(Problem description) Among the entries below, tally the lines that include "although", and give the number alone.

(Stored records)
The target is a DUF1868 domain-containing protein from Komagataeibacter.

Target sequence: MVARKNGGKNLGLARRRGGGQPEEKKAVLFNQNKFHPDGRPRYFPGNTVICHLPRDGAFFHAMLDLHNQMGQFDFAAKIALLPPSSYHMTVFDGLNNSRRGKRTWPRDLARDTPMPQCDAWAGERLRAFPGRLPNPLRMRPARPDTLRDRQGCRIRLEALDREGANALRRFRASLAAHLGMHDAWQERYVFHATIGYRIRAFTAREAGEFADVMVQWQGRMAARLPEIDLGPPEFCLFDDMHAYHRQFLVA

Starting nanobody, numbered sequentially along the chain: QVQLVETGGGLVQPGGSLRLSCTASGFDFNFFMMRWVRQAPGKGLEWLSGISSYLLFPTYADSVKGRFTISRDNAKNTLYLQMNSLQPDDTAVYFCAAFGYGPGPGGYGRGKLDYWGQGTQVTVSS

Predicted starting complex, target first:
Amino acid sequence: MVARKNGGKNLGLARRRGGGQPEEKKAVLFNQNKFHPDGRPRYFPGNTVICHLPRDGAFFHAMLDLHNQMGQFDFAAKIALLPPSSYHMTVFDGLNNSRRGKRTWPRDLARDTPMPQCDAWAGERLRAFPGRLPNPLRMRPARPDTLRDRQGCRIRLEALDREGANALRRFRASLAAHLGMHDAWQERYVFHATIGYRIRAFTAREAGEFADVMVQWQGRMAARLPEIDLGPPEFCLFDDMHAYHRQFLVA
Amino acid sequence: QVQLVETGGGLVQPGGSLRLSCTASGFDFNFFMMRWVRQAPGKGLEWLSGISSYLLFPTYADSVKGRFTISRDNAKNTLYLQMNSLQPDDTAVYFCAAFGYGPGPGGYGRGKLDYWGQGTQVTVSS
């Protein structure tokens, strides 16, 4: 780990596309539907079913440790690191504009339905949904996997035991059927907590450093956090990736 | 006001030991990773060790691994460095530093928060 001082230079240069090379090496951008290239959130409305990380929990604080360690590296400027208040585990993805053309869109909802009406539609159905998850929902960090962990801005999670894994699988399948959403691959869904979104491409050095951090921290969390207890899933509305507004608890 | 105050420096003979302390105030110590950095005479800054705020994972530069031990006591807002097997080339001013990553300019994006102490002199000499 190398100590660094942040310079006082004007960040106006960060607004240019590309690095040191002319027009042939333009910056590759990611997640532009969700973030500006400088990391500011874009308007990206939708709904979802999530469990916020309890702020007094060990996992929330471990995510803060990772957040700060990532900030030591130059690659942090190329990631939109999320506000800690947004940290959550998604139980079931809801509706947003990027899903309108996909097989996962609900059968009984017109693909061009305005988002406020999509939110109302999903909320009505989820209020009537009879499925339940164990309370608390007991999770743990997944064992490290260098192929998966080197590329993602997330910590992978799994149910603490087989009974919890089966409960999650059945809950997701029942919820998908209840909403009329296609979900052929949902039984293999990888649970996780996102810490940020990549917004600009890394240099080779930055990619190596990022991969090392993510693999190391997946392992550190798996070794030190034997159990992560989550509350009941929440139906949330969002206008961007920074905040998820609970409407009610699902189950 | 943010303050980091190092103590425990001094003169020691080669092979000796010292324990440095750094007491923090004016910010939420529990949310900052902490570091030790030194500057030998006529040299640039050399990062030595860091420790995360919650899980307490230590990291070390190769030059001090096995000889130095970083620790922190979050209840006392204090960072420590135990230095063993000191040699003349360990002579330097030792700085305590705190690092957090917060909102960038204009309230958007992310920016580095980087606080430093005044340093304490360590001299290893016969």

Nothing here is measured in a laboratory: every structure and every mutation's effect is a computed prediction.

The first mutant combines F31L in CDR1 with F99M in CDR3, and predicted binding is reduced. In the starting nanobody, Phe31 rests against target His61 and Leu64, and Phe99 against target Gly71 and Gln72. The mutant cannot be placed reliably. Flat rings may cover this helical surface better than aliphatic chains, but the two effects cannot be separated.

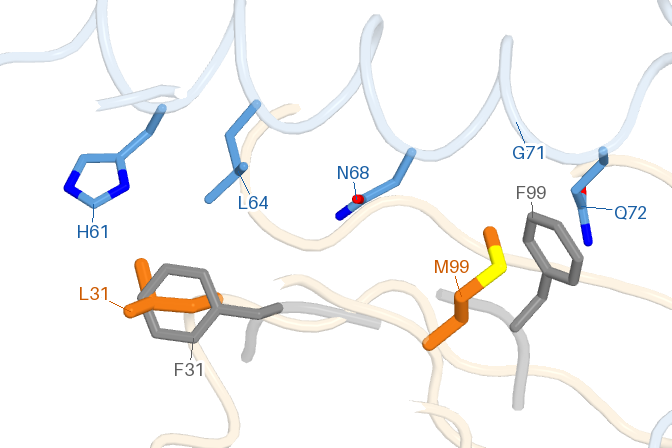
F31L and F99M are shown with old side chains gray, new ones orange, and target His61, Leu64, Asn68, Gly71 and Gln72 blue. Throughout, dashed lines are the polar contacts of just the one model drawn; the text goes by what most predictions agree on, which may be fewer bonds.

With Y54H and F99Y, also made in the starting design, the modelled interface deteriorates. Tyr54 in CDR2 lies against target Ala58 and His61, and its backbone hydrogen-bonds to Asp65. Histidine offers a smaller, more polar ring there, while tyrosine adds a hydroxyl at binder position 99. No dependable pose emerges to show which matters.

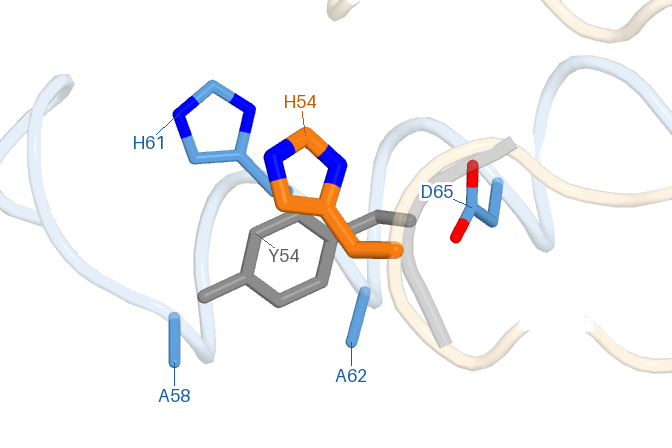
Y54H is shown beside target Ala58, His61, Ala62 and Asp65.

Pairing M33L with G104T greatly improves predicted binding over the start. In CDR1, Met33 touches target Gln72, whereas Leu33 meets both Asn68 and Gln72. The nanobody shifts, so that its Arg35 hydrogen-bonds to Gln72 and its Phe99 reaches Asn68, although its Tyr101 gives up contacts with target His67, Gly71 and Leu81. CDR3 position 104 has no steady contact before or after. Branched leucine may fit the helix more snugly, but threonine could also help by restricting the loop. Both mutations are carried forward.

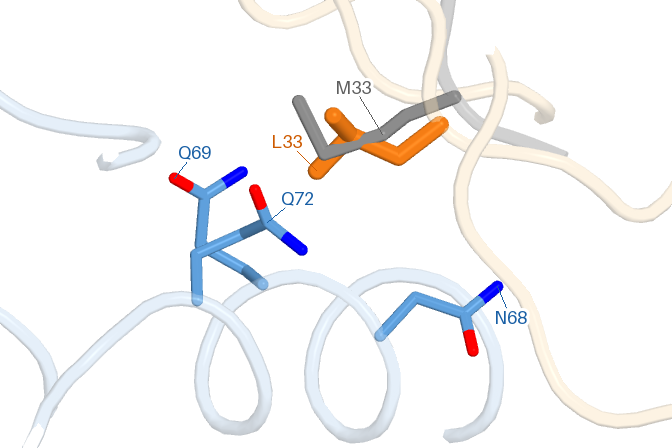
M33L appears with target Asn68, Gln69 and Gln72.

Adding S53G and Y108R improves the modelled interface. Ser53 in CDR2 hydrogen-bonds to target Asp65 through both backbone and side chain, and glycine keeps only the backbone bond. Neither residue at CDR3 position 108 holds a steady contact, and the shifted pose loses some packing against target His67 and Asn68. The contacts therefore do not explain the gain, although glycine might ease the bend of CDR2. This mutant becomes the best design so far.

(Reply to the exercise) 2